Shayne’s interest quickened. He tapped the cigarette, sending sparks into the dark. Was this the connection between the pretty housewife and the dead hoodlum he had been looking for? Henlein had worked for De Luca, Dan Milford owed money to De Luca, and De Luca had been known to maim and kill men who failed to meet his usurious payments. Had one of De Luca’s musclemen tried to get Dan Milford to pay up by leaving one of the voodoo dolls with his wife? It seemed an unlikely way for gangsters to operate—still, they had done more than frighten Henny Henlein, they had killed him.
There was another possibility. If Henny Henlein had been crowding Dan Milford for his loan-shark boss, De Luca, Dan might have killed Henlein.
“Does your husband know you got the doll?” Shayne asked abruptly.
“No. I didn’t tell him.”
“You told the Thains. Why didn’t you tell him too? Unless you think he left it?”
She stared at him, her horror showing even in the dark night. “If you knew him you’d never say that. Dan’s not a murderer!”
“And you’re not murdered—yet. But Henny Henlein is. Henlein was one of De Luca’s muscle-men and collectors. Now that you’ve admitted you know De Luca, what do you know about Henlein?”
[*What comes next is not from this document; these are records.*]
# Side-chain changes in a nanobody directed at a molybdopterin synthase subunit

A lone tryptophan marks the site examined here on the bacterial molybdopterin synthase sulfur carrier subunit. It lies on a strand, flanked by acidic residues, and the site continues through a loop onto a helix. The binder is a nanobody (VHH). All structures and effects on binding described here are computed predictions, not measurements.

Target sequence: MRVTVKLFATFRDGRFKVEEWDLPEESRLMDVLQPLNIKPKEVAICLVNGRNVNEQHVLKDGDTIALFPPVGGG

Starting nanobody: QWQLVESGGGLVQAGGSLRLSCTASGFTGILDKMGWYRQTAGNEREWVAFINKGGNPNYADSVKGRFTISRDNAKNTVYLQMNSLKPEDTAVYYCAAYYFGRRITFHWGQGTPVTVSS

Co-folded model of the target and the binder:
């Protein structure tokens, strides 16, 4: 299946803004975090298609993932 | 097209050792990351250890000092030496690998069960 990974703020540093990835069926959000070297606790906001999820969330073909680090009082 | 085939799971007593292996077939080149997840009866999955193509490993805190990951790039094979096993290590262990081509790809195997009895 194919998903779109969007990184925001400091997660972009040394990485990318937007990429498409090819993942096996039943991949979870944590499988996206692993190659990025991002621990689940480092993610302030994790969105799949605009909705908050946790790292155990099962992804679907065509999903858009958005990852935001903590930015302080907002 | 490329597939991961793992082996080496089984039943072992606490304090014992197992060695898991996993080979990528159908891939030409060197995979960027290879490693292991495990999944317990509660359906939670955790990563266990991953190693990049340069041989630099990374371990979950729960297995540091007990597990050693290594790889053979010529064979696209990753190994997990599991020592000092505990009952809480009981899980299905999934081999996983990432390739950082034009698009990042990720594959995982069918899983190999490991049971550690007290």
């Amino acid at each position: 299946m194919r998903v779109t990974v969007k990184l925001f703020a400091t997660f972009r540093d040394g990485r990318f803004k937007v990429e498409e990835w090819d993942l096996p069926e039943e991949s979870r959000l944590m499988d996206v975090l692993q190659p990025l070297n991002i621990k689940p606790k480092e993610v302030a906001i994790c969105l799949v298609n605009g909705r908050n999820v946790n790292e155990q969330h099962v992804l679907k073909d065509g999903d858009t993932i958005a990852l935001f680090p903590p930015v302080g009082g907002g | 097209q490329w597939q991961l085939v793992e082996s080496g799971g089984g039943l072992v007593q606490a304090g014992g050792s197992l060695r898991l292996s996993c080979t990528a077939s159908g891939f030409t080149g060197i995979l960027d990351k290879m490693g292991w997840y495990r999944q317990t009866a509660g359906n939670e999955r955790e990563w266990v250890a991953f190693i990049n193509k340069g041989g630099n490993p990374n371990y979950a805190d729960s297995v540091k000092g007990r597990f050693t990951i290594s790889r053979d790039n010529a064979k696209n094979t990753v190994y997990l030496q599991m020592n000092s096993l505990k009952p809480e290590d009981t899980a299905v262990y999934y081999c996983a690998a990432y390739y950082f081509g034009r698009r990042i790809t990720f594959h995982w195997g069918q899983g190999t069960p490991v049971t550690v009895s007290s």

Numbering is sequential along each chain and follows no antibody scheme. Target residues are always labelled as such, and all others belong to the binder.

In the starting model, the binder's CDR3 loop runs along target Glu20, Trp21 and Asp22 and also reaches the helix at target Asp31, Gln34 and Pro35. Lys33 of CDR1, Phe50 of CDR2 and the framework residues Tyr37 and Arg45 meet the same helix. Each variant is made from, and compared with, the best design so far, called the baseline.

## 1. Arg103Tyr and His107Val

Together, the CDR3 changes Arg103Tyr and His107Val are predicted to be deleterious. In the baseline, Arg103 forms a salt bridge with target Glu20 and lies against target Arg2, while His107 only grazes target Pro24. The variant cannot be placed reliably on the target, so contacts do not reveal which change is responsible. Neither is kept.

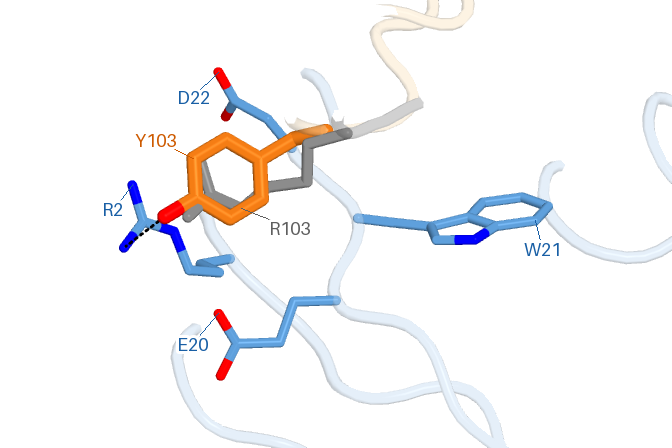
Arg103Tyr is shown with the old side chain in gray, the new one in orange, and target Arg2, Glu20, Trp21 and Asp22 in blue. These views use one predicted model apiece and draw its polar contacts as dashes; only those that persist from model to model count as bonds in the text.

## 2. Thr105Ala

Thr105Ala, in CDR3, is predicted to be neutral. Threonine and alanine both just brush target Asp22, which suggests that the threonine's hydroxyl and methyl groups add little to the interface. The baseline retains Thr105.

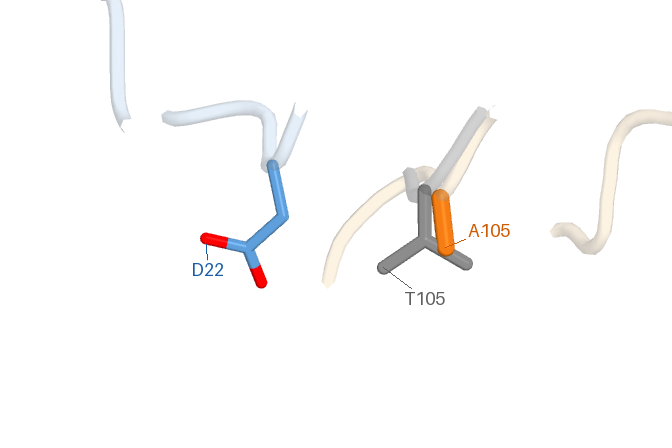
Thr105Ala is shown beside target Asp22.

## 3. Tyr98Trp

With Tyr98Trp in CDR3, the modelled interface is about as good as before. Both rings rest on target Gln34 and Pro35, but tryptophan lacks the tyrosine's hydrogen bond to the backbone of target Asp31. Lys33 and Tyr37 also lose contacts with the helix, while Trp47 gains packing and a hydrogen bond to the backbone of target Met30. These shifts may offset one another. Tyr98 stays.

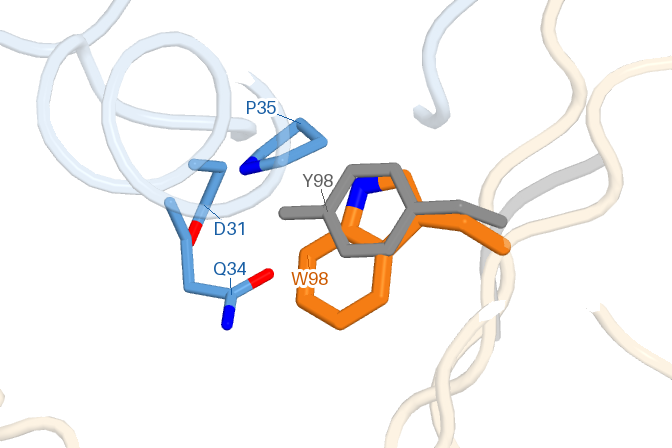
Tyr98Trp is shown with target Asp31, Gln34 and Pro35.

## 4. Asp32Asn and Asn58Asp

“Nothing. I was telling the truth about that. I never heard the name.”
“You still haven’t told me why you didn’t tell your husband somebody left you the voodoo doll.”
“I didn’t want to worry him any more. He had enough to be worried about.” She was crying softly. “And even if he
did
want to kill me—which he never would—why wouldn’t he just do it, instead of sending me the doll?”
“You told me this afternoon he believed in the voodoo curse—that he was like a child that way.”
“Dan would never hurt me, much less kill me. He wouldn’t!”